Over 248,210 people were affected by floods and more than 10,000 homes were destroyed with 132,345 people displaced rendering these people redundant since they can’t indulge in any productive economic activity.
These floods are a danger to agriculture, seeing as they have swept away gardens of crops and destroyed infrastructure — schools, roads; bridges, and hospitals. This is detrimental because agriculture and infrastructure are the backbone of Uganda’s economy.
Not only this, droughts have had the same damaging effect on Uganda’s economy. A 2008 National Drought Report by the ministry of Agriculture, Animal Industry and Fisheries, Office of the Prime Minister, and the Department of Disaster Preparedness and Refugees reads: “Uganda has experienced cyclical [within a range of 10 to 12 years], frequent and severe droughts in most parts of the country”.
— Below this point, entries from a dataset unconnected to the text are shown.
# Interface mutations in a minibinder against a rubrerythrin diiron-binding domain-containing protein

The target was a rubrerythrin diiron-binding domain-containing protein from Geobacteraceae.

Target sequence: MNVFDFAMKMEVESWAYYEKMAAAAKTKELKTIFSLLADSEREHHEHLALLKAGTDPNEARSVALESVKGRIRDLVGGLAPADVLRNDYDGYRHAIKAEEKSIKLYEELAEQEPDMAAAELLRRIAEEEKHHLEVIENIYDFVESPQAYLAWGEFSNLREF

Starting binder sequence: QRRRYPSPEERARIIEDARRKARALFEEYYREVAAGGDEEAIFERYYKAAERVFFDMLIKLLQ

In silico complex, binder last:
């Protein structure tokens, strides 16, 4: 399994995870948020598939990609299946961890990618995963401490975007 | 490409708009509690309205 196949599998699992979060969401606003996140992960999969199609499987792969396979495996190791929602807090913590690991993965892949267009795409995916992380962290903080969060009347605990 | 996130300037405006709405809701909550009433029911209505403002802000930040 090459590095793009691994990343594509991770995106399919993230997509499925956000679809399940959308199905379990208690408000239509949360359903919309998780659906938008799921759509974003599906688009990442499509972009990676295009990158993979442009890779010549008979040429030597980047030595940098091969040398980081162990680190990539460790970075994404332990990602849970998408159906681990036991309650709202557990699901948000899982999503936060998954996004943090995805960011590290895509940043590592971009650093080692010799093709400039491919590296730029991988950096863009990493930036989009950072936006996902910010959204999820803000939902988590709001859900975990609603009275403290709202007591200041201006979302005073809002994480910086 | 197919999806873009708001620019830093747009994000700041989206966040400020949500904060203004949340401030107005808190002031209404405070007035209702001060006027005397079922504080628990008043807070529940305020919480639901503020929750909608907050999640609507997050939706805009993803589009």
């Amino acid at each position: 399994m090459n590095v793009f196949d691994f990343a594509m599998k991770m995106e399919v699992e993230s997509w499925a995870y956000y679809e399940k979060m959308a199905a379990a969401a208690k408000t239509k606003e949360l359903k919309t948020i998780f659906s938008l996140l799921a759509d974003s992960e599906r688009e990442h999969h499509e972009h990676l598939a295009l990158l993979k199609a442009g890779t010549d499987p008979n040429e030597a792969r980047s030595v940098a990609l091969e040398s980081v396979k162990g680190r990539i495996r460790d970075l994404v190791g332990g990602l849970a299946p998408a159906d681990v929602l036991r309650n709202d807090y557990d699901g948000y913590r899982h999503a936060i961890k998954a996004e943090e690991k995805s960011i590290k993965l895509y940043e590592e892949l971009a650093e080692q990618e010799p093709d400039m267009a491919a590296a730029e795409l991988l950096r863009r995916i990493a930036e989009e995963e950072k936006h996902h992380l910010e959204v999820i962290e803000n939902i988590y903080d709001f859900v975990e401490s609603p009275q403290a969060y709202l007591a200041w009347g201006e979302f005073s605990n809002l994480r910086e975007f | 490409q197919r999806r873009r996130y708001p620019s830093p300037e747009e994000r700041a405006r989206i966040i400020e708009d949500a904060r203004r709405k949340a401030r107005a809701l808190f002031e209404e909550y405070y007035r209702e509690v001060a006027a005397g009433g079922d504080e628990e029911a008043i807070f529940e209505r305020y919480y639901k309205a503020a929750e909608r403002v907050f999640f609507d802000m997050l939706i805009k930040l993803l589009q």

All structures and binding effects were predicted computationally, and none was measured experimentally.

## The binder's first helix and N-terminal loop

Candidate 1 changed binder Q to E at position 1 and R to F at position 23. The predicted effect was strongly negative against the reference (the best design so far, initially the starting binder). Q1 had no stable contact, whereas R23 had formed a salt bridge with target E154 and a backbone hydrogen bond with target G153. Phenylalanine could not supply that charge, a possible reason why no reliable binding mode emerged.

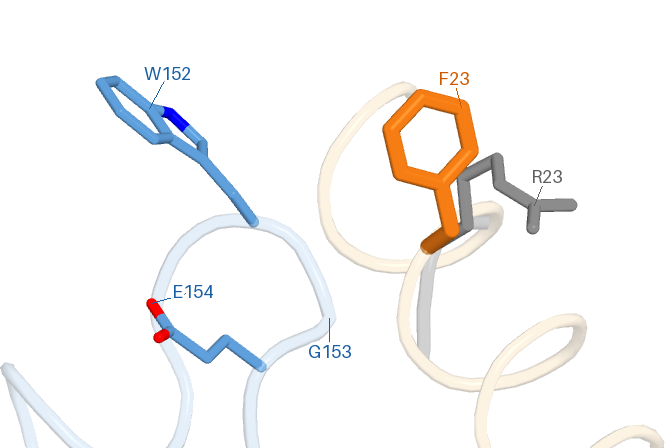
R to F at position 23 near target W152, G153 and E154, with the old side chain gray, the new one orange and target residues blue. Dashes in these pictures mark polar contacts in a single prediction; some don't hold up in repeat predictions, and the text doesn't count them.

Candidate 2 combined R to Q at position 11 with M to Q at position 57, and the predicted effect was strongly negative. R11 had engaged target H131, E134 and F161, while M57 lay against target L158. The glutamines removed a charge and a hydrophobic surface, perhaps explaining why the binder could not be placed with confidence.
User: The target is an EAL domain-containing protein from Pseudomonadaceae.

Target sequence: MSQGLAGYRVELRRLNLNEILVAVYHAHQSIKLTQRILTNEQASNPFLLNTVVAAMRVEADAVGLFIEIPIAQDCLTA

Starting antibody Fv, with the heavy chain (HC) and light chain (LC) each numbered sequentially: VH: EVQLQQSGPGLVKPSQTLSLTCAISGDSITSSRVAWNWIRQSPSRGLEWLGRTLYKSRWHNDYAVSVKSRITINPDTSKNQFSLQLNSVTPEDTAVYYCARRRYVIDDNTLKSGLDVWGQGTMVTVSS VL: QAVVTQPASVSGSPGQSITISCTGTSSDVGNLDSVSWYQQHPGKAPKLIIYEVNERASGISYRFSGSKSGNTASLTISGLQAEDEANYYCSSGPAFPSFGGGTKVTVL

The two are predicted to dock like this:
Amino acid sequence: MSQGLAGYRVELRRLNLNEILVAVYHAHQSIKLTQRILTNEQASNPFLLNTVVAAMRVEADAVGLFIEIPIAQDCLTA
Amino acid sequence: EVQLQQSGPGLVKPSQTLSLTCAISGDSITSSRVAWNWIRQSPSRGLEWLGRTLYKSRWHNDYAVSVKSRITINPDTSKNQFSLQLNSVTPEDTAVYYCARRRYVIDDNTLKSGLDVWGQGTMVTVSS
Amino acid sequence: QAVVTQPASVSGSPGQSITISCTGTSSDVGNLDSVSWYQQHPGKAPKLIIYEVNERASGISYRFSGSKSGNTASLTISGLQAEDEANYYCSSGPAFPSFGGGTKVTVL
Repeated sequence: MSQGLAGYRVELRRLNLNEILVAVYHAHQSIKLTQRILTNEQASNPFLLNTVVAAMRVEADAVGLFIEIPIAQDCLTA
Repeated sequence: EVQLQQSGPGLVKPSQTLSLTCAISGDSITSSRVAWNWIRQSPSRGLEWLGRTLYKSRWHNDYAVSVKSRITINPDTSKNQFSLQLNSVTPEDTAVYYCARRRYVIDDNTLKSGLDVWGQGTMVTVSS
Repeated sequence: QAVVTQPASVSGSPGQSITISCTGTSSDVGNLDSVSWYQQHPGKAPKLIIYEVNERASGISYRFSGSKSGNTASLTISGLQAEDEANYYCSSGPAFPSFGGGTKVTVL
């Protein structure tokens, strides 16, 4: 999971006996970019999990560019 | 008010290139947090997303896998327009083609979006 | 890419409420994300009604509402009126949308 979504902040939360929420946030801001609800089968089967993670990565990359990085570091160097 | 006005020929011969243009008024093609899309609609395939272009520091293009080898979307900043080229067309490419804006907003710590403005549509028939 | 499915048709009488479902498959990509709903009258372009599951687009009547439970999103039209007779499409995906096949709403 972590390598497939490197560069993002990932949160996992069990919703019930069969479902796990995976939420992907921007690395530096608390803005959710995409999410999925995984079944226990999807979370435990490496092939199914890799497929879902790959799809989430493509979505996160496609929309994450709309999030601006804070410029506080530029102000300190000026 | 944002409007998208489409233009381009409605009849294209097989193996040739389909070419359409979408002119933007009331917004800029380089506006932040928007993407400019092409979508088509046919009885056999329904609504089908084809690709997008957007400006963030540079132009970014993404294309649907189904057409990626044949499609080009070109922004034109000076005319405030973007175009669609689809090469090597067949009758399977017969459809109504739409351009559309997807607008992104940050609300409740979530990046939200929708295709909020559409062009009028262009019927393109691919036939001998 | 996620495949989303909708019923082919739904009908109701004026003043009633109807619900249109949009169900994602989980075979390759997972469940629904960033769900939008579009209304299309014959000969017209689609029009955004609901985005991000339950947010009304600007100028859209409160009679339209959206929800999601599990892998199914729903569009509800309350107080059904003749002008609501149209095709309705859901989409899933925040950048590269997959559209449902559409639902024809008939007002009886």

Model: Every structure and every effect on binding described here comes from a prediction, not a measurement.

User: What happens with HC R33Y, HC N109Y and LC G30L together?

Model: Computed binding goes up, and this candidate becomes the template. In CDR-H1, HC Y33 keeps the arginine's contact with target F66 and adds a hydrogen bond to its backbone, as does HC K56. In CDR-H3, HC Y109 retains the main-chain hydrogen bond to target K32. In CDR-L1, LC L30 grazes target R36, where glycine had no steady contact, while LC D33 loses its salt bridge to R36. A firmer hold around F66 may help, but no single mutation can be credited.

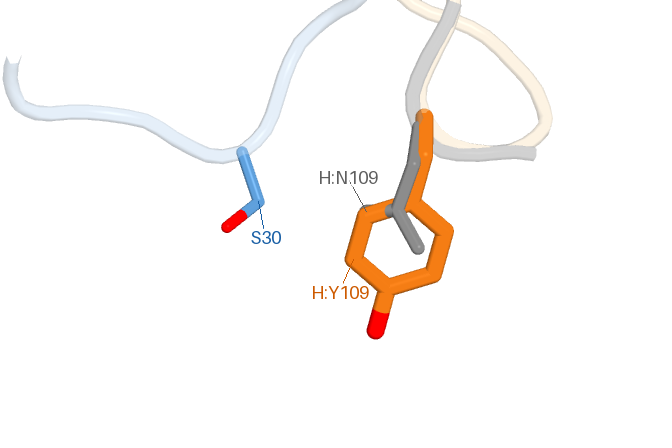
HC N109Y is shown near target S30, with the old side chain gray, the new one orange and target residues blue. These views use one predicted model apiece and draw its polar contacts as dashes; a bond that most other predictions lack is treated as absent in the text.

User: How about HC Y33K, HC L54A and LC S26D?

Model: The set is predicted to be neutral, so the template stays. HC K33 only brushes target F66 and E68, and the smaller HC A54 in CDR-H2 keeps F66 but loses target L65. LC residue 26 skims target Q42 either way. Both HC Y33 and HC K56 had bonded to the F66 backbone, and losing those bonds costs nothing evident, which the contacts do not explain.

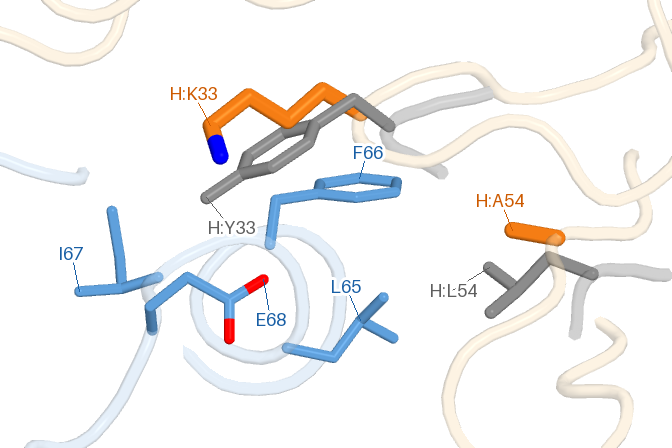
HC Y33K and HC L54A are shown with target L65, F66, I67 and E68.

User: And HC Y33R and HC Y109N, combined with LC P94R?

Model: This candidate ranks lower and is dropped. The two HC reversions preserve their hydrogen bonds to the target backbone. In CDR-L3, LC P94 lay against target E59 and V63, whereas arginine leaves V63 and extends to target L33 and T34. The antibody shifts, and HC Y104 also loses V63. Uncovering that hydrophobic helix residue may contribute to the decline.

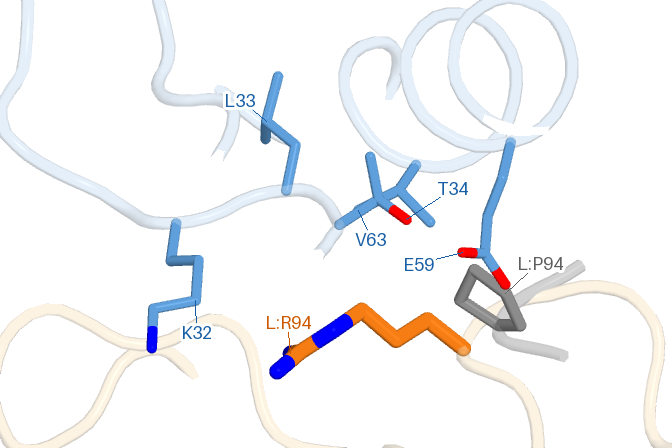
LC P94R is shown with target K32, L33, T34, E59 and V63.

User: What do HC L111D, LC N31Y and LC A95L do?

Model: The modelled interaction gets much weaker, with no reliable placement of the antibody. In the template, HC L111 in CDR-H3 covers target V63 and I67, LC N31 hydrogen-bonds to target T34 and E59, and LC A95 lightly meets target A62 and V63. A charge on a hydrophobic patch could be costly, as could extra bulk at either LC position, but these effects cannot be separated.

This report discloses that up to 2,081,000 people have been affected by the droughts that ravaged Uganda in January 1998, August 1999, June 2002, and March 2005. These dry spells ended in chronic food insecurity, reduced water levels, unbearable temperatures, death of livestock, and a decline in the size and quality of produce especially in the absence of functional irrigation systems, directly impacting the economy, albeit adversely.
Moreover, 50 to 80 per cent of economic losses caused by natural disasters are uninsured and are supported by loans. This means that if they are wiped out, the businesses and financial institutions that provided these loans make giant losses.
Major industries and sectors in the economy that are not adjusting to net zero [global campaign to reduce greenhouse gases to slim quantities], face the risk of being globally blackballed by donors and prospective business partners, who on their part are seemingly doing their best to reduce their carbon footprint, and would rather not identify with elements that are not mindful of the environment.
Because of this, the government is inevitably going to pick up expensive loans from the World Bank and IMF under the guise of transitioning to clean energy. This will add to the already dire debt problem, considering most of the loans will be swindled and new ones taken out. Denoting that the borrowing cycle will continue ceaselessly. For what it’s worth, Uganda has taken measures to tackle the climate change problem.
For instance, it passed a bill into law — The National Climate Change Act in 2021. The country was also well represented at the UN climate change conference in Scotland in 2021 and is a signatory to the Paris Agreement.
Even so, Uganda’s commitment to climate change is confusing because, on one hand, it preaches and practices a contrarian climate change gospel: going ahead with preparations to produce fossil fuels, used imported cars are a sensation in the country, charcoal made from cutting trees is still the most prevalent source of domestic fuel.
And on the other hand, it signs and attends climate change agreements and conferences. Apart from passing a climate law to piggyback the extraction of oil, I am confident that the talk of formulating a climate change policy by government officials and technocrats is simply to find away to take a swig of the $100 billion set aside by the world’s richest countries to fight the climate change crisis under the umbrella — climate financing.
This obligation hadn’t yet been met by the said countries but according to a report: Forward-looking Scenarios of Climate Finance Provided and Mobilised by Developed Countries 2021–2025, the financing is likely to commence in 2023 hence the galvanized policy-making in Uganda.
The author is an independent financial and investment analyst.